Pada usia berapa anak sebaiknya mulai toilet training?

Jika menurut Anda anak Anda harus mulai melakukan toilet training, mulailah mengamatinya terlebih dahulu. Anda mungkin memperhatikan beberapa perubahan pada gerakan anak Anda bersama dengan ekspresi wajah tertentu. Sebagai contoh; Jika dia berdiri dengan tenang dengan menyilangkan kaki seperti biasanya, atau jika dia memegang alat kelaminnya, Anda mungkin menyimpulkan bahwa kandung kemihnya penuh dari situasi seperti itu dan Anda mungkin berpikir dia perlu pergi ke toilet.

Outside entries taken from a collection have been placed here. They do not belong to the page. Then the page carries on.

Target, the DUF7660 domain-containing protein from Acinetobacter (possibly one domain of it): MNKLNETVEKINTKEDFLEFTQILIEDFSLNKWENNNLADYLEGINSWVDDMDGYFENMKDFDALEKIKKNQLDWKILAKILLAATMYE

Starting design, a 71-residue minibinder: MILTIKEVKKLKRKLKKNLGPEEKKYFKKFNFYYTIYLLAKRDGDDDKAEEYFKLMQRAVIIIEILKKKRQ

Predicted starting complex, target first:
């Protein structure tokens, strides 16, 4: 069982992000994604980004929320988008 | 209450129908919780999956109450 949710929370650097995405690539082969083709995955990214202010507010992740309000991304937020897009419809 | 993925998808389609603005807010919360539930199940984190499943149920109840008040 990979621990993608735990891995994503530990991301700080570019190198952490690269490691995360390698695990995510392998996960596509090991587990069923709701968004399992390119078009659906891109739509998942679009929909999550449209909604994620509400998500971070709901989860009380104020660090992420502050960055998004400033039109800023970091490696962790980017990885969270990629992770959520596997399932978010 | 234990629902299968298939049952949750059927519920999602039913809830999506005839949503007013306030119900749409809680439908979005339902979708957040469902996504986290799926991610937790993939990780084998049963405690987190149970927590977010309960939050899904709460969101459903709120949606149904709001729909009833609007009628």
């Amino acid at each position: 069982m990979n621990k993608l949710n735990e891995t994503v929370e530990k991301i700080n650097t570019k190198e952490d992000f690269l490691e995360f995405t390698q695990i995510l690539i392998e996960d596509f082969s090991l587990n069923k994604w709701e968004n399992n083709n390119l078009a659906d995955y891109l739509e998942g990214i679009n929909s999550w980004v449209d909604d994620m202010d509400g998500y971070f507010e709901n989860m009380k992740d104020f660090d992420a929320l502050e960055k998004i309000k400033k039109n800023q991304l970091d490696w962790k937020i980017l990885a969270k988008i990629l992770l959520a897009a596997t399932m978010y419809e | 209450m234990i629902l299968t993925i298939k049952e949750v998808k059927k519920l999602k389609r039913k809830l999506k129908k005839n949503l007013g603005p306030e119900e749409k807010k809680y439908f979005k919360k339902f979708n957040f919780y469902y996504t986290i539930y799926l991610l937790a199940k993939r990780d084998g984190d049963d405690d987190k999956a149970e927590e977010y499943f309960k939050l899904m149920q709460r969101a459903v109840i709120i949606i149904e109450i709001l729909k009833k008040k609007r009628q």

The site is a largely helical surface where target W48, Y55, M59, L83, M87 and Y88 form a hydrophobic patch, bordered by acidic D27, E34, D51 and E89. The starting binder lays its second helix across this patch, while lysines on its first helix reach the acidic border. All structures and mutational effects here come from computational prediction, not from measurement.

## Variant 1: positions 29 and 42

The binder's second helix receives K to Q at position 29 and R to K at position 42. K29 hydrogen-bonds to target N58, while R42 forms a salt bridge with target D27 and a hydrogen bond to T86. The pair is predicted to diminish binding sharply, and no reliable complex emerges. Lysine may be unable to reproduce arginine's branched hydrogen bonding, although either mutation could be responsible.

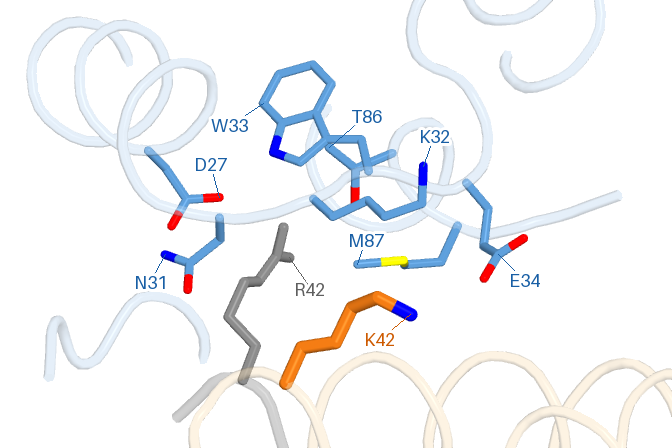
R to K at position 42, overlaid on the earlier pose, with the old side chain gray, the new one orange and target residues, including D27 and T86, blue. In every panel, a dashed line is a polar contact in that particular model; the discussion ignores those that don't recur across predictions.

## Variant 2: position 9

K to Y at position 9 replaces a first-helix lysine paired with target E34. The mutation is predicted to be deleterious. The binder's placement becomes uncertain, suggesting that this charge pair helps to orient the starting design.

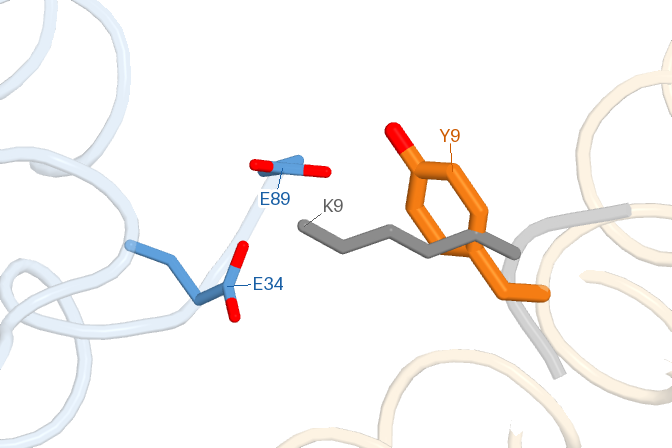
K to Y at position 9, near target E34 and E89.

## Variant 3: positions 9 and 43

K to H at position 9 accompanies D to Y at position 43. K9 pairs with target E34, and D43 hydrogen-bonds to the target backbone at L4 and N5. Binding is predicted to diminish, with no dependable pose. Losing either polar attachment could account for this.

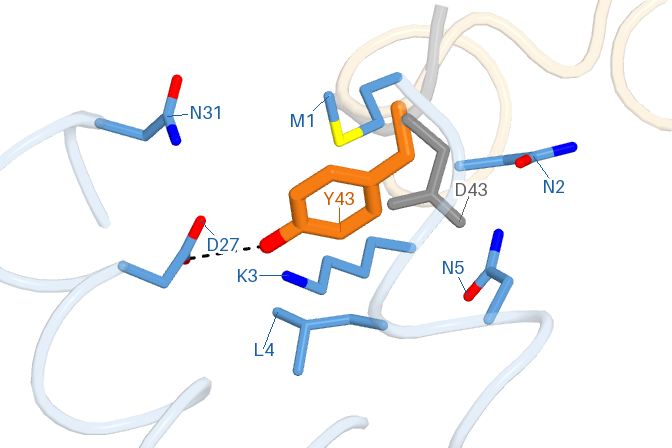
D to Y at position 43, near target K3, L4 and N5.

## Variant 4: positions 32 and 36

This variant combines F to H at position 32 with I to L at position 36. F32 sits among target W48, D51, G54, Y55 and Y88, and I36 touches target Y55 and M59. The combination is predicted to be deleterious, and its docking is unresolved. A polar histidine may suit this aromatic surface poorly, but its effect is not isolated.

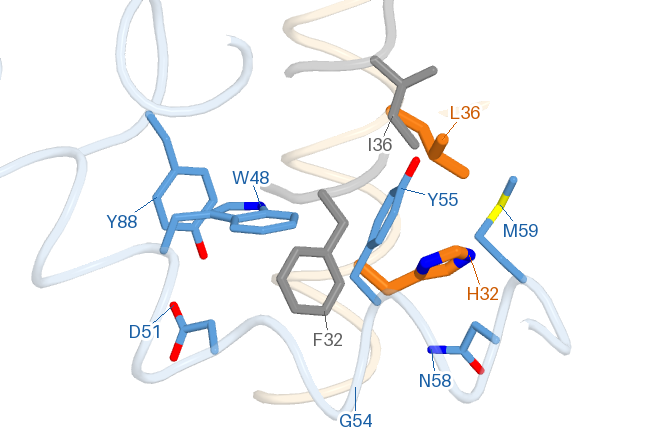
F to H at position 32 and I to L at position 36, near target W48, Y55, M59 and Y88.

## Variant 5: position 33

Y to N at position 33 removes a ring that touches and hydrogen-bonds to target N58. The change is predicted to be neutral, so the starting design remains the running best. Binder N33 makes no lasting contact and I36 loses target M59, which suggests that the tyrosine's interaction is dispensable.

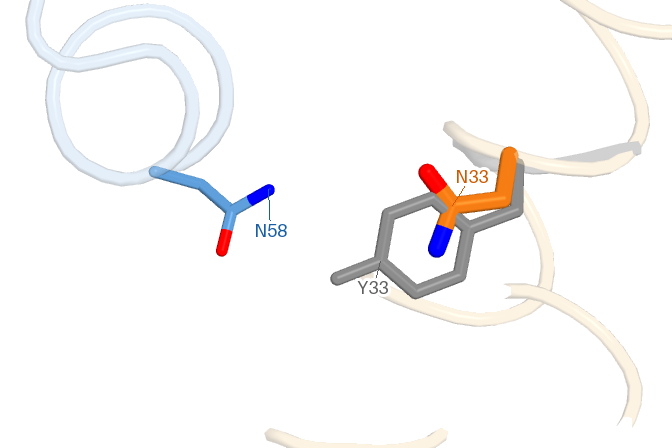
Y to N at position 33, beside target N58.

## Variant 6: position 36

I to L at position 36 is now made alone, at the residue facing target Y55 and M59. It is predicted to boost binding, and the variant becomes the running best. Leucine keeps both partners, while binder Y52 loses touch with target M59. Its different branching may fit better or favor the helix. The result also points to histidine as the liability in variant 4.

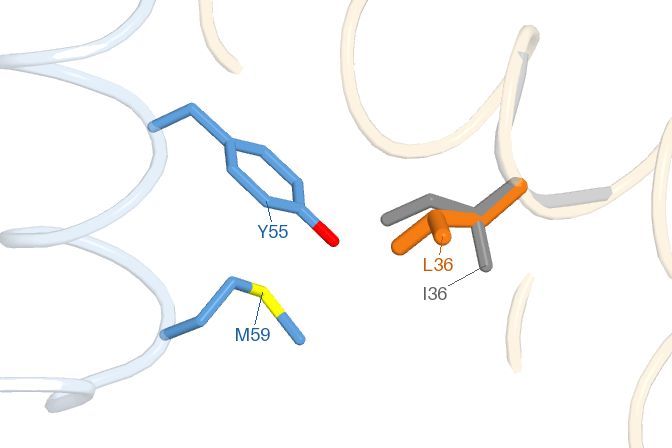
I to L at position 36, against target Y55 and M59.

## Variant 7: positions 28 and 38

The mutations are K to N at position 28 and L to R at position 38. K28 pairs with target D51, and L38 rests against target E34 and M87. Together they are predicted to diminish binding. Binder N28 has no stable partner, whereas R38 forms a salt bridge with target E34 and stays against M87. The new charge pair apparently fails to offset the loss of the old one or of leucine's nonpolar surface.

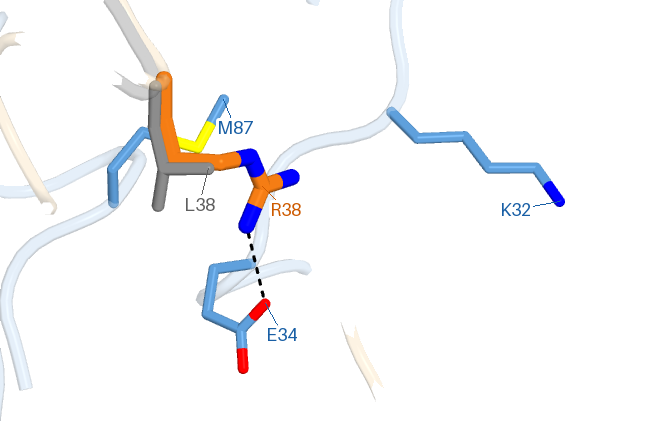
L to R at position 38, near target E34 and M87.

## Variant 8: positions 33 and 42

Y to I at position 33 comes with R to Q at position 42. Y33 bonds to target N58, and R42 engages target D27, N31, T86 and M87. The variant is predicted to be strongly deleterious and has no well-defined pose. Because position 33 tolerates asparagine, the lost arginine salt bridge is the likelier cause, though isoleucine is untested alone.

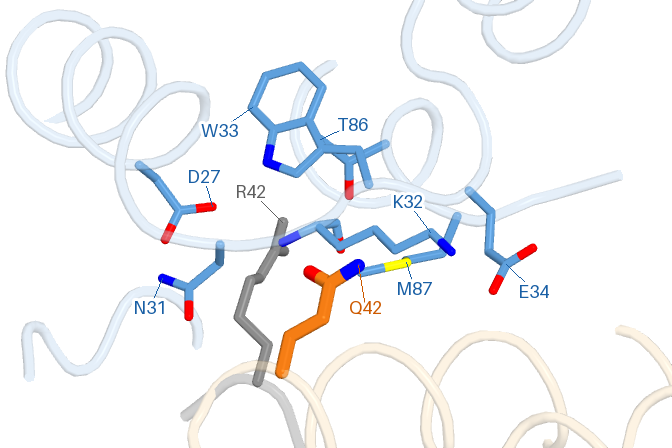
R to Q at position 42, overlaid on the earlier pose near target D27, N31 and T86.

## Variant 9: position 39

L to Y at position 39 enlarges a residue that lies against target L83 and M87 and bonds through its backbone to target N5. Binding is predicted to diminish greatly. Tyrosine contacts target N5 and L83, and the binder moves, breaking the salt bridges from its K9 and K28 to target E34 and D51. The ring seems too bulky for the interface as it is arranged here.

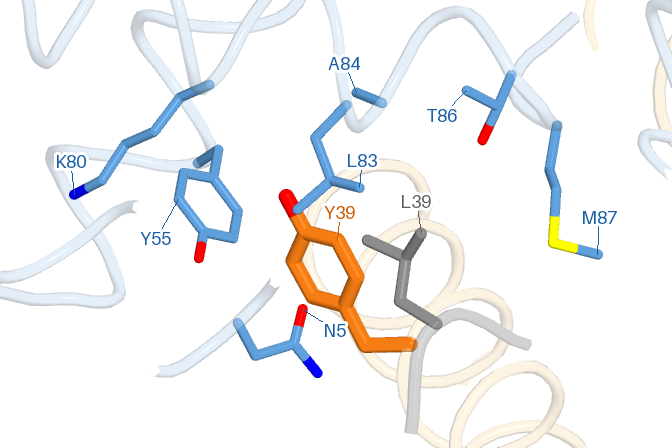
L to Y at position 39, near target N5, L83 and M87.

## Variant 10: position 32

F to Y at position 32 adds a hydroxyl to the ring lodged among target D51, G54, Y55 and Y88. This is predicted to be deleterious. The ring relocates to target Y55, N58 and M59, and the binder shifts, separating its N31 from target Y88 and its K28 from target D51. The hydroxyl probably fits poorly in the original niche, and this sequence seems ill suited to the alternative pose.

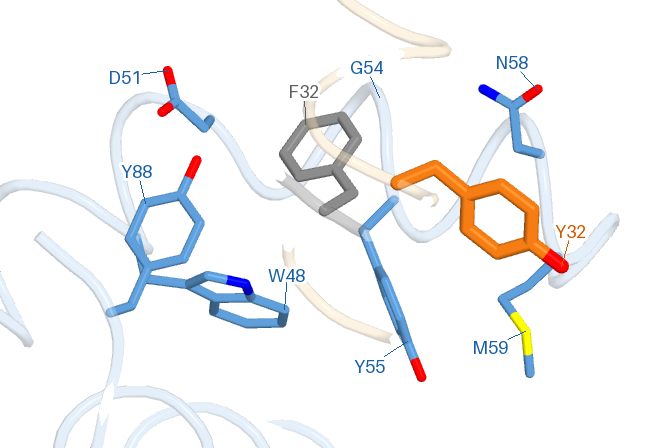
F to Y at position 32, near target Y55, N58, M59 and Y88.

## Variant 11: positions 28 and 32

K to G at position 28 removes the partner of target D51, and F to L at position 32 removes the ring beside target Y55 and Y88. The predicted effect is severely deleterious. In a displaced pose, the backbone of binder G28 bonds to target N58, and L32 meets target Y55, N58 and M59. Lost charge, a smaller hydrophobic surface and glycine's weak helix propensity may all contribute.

BAGAIMANA MENGETAHUI BAHWA ANAK SIAP?

Selain ekspresi wajah dan gerakan tertentu yang disebutkan di atas, beberapa situasi dapat disebutkan yang menunjukkan bahwa anak siap untuk toilet training. Anda dapat membuat daftar situasi ini sebagai berikut:

  • Umumnya menunjukkan keinginan untuk mandiri
  • Kemampuan untuk mengikuti instruksi
  • Emas tetap kering lebih lama dari sebelumnya
  • Pergerakan usus teratur
  • Meniru orang dewasa yang membuatnya iri (seperti saudara laki-laki, perempuan)
  • Kesediaan untuk menyenangkan
  • Bisa duduk dan berdiri sendiri di toilet
  • Kemampuan untuk mengungkapkan keinginannya dengan berbicara

Dengan situasi seperti ini, jika anak Anda mengenakan celana, piyama, dll. Jika bisa diturunkan dan diangkat dengan sendirinya, maka toilet training diharapkan lebih nyaman dan berhasil. Tetapi ini bukanlah suatu kewajiban, tidak perlu bagi anak untuk mengembangkan kemampuan ini untuk memulai toilet training. Jika tidak, dimungkinkan untuk memulai pendidikan sesuai dengan gejala yang diamati dan menghasilkan pendidikan yang berhasil.

Di sisi lain, toilet training dipengaruhi oleh sejumlah faktor budaya serta perkembangan individu. Dengan kata lain, meskipun di beberapa belahan dunia, anak-anak menjadi sasaran toilet training sejak usia dini, pendidikan dapat dimulai pada usia yang lebih dewasa di berbagai tempat. Oleh karena itu, orang tua disarankan untuk menentukan usia yang tepat untuk anak-anak mereka dan memulai pendidikan yang sesuai.